I remembered going to Davao City for the first time. It was a very short trip for work - I was barely there for 24 hours - but I distinctly remember a resident talking about the emergency hotline Duterte implemented when he was still mayor there. As the story goes, a nephew had to be rushed to the hospital, and an ambulance arrived just five minutes after calling 911. Something about how there's a dispatcher in many points in the city ensuring fast response time, or something. I don't remember to specifics; the story was from three years ago. "This is why we can complain about things!" the local said, beaming with pride.
Over there, it makes sense why Duterte would make a good president: in their view, he did some really good things while he was mayor. Over here in Manila, well, we don't see that. All we know - or choose to dwell on - is how he's a vulgar (no, blunt!) son-of-a-bitch (no, straight-shooter!) who does not care for the rules (no, he wants things done very fast!) and who's focused his time on the top consolidating power for himself and tearing apart the institutions that hold us together. Surely the rest of the country sees things differently, depending on where they are, what they've experienced, and more critically, what they believe.
It's why I kind of wanted to refute the thinking that just because people here think the current president did pretty badly, it means he will be removed from power. Consider that many places in the country have seen the loosest form of lockdown (but not out of it) for months now. They'd think things are fine. They'd think it could get worse if someone else is in charge. It's very much how we should not think Leni Robredo would make a good (no, great!) president just because everyone we talk to - likely the ones we haven't purged from our social media feeds in the past five years - thinks that way. For one, she never came up as a possible choice during our conversation. Neither my barber nor my manicurist are sure of what she's done, although there's also a long explanation for that. It's why the consensus seems to gravitate towards Isko Moreno. Theirs, not mine.

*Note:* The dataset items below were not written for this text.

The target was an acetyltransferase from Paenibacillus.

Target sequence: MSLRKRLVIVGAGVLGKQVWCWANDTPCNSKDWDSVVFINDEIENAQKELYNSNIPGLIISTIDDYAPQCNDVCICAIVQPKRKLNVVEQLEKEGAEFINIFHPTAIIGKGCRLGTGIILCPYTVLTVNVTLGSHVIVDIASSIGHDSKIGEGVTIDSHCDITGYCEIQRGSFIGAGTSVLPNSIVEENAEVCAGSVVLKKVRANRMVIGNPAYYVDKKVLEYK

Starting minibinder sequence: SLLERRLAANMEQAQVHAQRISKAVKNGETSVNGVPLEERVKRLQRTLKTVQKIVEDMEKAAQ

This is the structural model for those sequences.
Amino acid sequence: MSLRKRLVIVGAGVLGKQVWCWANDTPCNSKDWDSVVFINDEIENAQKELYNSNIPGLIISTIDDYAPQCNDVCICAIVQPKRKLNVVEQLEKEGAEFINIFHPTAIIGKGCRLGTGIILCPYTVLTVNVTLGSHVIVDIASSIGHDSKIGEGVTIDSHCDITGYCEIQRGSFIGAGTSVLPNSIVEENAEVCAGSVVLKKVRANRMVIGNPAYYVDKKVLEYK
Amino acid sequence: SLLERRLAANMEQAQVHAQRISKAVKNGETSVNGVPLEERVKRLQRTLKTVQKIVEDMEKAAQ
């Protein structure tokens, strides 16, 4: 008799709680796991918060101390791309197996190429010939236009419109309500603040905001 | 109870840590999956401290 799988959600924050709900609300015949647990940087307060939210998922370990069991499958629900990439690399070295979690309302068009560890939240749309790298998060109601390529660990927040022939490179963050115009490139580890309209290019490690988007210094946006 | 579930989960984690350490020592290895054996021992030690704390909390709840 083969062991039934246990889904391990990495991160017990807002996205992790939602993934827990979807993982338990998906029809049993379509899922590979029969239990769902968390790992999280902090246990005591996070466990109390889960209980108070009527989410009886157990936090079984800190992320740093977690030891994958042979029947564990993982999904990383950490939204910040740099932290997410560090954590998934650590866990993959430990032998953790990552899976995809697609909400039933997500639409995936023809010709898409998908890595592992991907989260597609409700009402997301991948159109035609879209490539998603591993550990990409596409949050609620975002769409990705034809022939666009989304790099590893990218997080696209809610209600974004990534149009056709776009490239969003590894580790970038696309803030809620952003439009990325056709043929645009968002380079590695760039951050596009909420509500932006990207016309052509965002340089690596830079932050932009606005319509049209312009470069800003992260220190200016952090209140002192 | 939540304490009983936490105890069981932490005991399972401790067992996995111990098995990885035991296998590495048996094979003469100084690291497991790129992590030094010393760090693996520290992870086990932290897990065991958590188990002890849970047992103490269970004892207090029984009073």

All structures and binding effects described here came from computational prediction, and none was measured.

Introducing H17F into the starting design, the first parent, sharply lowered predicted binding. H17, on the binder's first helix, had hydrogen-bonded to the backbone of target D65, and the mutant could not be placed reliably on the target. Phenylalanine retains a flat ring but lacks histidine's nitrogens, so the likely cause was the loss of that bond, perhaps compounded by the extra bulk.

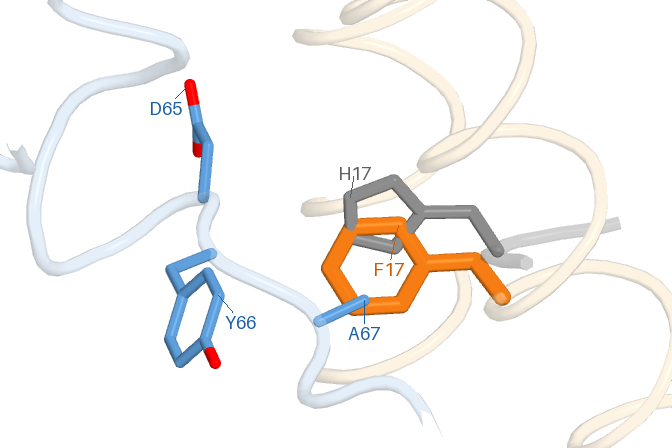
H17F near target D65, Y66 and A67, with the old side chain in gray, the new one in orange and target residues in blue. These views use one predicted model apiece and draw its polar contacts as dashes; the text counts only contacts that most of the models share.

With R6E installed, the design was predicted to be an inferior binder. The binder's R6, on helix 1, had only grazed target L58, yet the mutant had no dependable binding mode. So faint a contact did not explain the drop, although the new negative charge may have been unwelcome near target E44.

Come to think of it, the mindset that us folks in Manila think we know what's best for everyone has helped fuel the conditions that led to where we are right now. The "imperial Manila" thing is not empty rhetoric but a legitimate mindset in other parts of the country. I don't like it, but if you see things another way it will be sensible and, perhaps, valid. The point is, just because everyone we know believes one thing doesn't mean everyone believes it. Don't be too complacent - and don't act like you've been done dirty when you don't get the results you feel you're entitled to.